A virtuous case to point out is that of the University of Bari, which networked with the most iconic cultural realities of Puglia and produced NFTs for each of them, which, when auctioned at the University, created funds in safeguards for them. Moved by the contingencies, Italy’s education system also changed considerably during and after the pandemic: tech giants such as Microsoft proposed edutainment initiatives to individual and small schools, and many other realities took proactive action, a 4.0 revolution that affected students, families and teachers, as well as universities, museums and the territory.

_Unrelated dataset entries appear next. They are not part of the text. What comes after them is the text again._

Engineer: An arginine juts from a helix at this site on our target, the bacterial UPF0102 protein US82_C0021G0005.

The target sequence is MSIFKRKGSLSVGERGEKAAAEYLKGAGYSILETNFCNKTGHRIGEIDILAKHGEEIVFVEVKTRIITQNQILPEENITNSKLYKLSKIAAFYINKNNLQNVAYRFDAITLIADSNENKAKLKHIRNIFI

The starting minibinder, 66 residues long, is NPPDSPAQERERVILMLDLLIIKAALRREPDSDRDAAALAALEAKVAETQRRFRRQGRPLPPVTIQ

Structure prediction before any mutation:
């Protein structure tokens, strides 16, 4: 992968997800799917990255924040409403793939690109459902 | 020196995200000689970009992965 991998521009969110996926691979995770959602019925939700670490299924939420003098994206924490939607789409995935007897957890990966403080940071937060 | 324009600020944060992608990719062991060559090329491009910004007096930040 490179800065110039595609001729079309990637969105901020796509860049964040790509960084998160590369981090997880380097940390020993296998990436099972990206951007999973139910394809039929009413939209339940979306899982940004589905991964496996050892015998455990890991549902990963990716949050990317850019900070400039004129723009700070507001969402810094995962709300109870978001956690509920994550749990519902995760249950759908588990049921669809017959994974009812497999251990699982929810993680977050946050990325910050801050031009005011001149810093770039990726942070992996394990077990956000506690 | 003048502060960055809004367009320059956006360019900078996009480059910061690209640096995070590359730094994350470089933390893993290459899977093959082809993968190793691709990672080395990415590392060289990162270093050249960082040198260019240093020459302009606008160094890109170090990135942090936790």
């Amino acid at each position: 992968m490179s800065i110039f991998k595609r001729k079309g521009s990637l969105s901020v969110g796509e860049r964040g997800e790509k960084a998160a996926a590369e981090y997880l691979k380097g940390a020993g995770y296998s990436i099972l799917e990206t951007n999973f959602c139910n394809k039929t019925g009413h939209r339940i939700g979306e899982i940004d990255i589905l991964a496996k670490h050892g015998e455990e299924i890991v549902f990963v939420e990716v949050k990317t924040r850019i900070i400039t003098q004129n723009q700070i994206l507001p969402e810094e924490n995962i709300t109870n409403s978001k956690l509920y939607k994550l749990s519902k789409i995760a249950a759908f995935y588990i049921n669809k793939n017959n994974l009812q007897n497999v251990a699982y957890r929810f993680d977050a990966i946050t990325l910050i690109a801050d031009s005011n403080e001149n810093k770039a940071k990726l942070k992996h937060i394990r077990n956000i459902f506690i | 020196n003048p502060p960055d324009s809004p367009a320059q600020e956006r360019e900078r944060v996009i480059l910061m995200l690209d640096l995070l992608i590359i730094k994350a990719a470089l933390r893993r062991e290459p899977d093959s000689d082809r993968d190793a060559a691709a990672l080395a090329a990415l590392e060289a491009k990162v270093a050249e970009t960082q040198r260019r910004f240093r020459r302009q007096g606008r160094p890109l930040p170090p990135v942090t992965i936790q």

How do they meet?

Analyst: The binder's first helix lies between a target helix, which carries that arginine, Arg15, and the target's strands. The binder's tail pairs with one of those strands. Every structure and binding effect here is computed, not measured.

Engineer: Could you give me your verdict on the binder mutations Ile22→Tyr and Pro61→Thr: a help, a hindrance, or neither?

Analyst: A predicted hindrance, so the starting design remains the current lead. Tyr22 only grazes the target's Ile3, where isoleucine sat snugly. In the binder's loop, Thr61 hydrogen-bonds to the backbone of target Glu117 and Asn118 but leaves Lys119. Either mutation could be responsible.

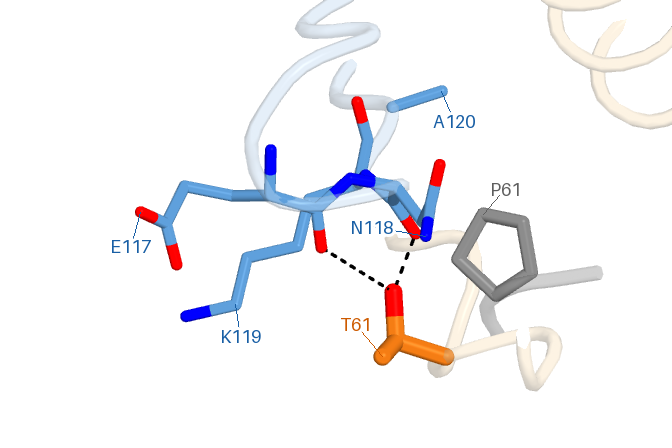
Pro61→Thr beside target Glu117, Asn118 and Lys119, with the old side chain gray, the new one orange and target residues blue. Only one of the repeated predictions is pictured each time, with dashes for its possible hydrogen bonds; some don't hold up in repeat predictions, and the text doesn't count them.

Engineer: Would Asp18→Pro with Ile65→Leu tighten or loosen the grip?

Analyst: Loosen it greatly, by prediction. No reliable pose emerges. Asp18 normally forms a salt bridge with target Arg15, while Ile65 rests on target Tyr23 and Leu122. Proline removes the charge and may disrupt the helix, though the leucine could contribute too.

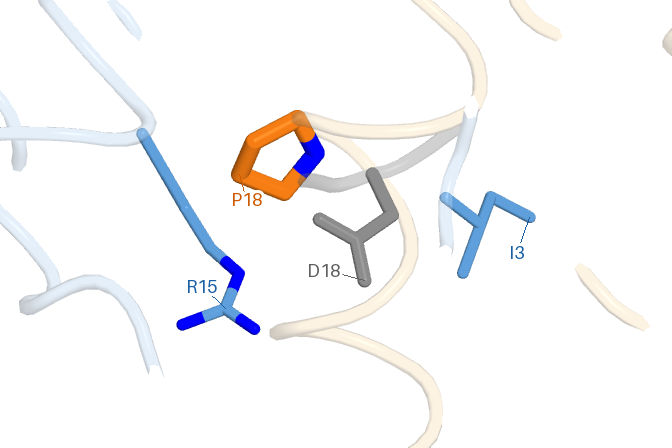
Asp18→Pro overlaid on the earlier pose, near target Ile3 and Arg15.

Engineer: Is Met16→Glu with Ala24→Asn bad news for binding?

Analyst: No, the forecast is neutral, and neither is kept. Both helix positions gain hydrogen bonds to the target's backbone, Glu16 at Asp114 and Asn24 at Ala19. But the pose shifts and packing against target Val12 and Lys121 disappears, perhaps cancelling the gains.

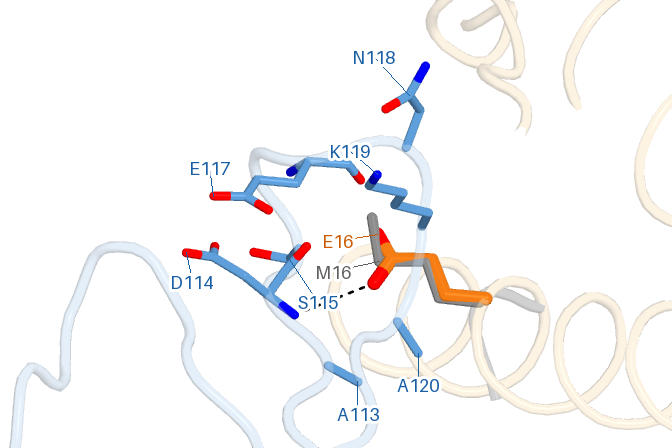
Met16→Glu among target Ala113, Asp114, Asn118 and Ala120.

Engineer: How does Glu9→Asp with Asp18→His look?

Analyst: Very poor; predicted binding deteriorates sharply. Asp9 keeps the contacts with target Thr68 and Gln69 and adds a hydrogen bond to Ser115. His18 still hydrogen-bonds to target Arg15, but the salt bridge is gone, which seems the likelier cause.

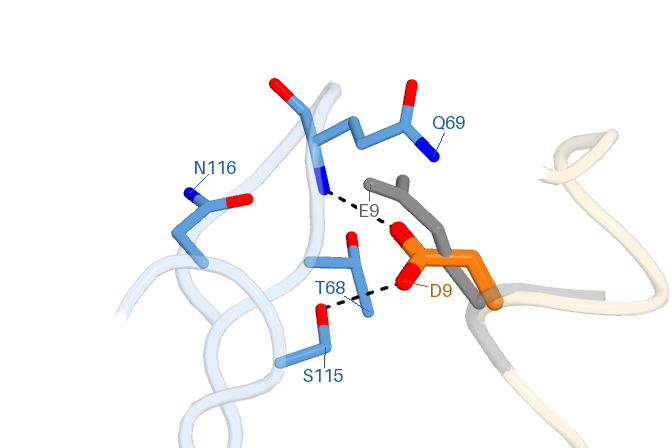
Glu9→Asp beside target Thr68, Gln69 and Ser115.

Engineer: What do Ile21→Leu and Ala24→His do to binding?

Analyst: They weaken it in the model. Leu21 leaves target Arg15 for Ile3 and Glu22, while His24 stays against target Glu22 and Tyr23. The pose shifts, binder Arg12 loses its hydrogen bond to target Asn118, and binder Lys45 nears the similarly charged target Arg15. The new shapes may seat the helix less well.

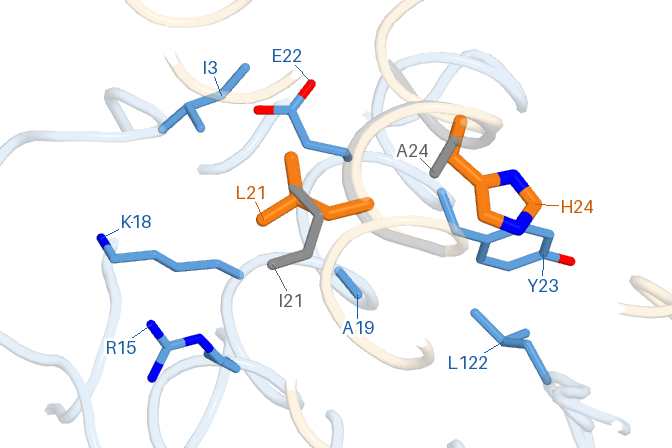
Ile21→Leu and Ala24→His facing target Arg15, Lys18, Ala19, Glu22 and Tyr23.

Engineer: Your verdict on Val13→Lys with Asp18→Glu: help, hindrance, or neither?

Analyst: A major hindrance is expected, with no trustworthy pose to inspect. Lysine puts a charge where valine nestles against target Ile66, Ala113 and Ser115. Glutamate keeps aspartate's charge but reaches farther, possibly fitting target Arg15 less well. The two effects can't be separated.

Also at the Rome Business School, the first interactive and integrated course in NFT, metaverse, robotics, artificial intelligence and VR in Italy was launched, characterized – by the school’s vocation – by a special focus on the world of cultural activities management, thus co-participating in the 4.0 revolution applied to the worlds of tourism, cultural activities and education through the heterogeneous cultural experiences of international students.
In 2020, the cultural economy lost about 31 percent of its revenues: the total turnover of the Cultural and Creative Industries (CCI) in the EU28 was reduced to €444 billion, a net decrease of €199 billion compared to 2019. With such a huge loss in turnover, the cultural and creative economy emerges as one of the hardest hit in Europe, slightly less than air transport but more than tourism (-27 percent) and the automotive sector (-25 percent). The shock waves of the Covid-19 crisis are being felt in all CCIs, with performing arts and music as the most affected sectors, -90% and -76% respectively between 2019 and 2020; the video game industry seems to have been the only one to hold up (+9%) in 2020. Nevertheless, many companies have successfully adapted to a new system, and the market has shown great resilience amid continued uncertainty through 2021, with the recovery supported by robust growth, particularly in the auction sector (+47%).
As for the performing arts sector, as a result of Covid, opera, theater activity and concert activity are the most affected while circus and traveling show activities seem to be saved as these are usually summer and outdoor events. Data from the Ministry of Culture illustrate the distribution of live arts across the territory: Lombardy is the region where the largest number of shows were held in 2020 (8,832), and Valle d’Aosta is at the bottom of the list (123). The second largest Italian region in terms of number of live performances is Emilia-Romagna, followed by Lazio and Veneto. The regions with the fewest shows are Basilicata and Molise.
Already in the coming months we will see the emergence of new formats and products, more and more responsive to new demands and needs, that go to create new forms of increasingly digital and innovative cultural experience, aimed at meeting the needs of an audience increasingly seeking the artistic avant-garde.
“The scenario is certainly complex but also rapidly changing, characterized, however, by trends that are being consolidated. We can say with certainty that the digital-tourism sector is one of the great global drivers of the economy and development and as such will continue to play an extremely relevant role for our country,” says Alexandra Solea.